▸ Aim of the task
Please copy out the entries until you have copied the line that contains "The starting design", beginning with the first line.
BEGIN Data for this exercise
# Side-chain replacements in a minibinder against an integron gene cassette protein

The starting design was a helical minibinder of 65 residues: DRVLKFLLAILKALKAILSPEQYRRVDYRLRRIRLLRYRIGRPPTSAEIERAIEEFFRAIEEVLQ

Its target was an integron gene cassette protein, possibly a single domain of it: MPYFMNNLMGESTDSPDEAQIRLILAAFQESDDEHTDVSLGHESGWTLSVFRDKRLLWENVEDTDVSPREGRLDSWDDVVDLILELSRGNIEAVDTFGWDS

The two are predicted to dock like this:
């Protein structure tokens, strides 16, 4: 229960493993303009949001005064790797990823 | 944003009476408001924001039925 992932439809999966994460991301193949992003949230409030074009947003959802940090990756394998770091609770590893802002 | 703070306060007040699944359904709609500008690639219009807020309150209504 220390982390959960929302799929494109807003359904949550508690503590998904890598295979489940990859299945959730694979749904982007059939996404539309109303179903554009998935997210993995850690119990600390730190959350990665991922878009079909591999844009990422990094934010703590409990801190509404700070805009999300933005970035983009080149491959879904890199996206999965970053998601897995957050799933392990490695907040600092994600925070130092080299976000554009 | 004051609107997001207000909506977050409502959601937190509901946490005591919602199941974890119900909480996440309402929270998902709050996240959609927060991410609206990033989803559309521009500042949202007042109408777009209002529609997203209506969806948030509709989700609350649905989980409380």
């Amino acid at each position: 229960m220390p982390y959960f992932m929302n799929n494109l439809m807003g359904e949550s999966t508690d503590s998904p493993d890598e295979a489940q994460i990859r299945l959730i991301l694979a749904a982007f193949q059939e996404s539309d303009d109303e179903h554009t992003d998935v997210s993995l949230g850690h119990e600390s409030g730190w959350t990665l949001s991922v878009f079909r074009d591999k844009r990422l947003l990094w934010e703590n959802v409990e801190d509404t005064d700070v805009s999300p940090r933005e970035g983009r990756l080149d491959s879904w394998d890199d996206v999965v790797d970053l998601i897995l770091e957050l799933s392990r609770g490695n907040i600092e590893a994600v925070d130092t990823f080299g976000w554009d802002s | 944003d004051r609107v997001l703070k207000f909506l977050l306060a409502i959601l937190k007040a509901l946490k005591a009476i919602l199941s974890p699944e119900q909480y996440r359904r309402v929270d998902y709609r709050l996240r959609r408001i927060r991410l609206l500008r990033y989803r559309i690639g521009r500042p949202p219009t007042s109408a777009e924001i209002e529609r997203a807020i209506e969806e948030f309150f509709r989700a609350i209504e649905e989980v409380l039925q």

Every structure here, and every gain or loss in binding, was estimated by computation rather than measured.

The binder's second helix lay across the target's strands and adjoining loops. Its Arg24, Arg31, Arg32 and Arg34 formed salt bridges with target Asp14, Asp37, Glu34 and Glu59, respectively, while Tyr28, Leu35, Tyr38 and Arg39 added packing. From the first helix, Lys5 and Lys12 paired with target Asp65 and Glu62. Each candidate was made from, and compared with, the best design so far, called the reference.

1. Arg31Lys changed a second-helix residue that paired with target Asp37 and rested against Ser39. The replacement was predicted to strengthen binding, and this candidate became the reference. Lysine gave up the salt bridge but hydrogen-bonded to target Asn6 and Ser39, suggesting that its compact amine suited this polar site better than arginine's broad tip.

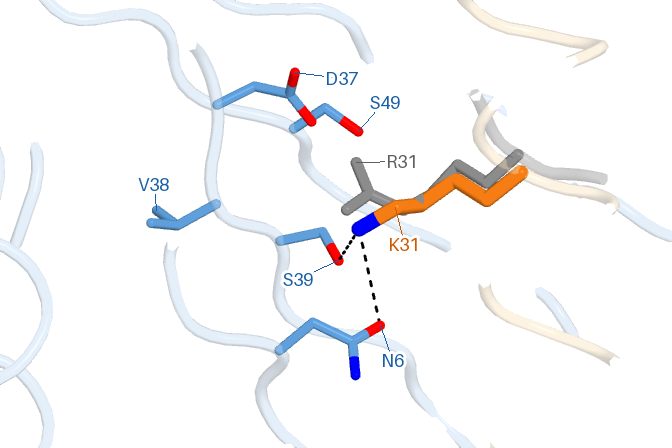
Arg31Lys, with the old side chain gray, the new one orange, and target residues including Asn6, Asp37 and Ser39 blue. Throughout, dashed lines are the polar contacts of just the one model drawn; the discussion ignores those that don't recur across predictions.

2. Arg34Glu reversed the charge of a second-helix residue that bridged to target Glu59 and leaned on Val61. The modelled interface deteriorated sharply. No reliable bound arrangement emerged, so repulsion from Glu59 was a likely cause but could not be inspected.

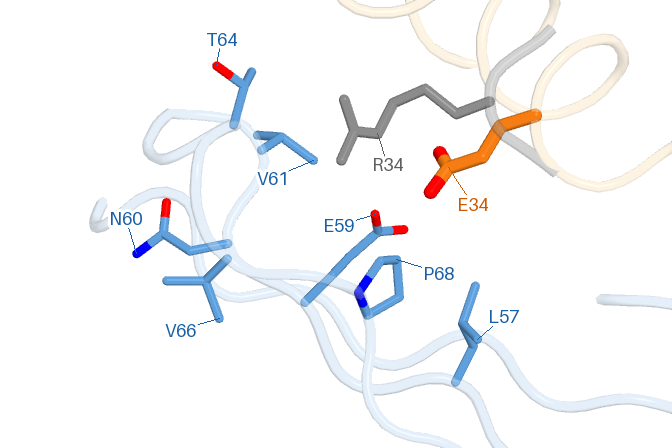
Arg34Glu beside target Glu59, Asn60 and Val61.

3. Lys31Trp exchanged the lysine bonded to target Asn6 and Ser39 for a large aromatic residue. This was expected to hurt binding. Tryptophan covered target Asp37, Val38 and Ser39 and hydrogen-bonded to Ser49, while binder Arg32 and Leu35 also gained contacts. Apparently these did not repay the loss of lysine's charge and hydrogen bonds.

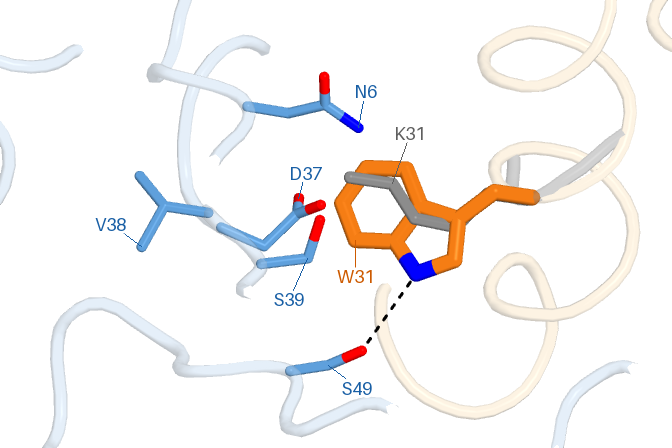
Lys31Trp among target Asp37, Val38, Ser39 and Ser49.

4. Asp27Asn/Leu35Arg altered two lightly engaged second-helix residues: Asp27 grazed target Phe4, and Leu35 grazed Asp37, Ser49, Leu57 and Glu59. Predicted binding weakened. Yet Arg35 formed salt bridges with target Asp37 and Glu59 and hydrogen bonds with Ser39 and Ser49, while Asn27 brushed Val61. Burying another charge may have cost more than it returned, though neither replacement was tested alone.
END Data for this exercise
▸ Written answer
# Side-chain replacements in a minibinder against an integron gene cassette protein

The starting design was a helical minibinder of 65 residues: DRVLKFLLAILKALKAILSPEQYRRVDYRLRRIRLLRYRIGRPPTSAEIERAIEEFFRAIEEVLQ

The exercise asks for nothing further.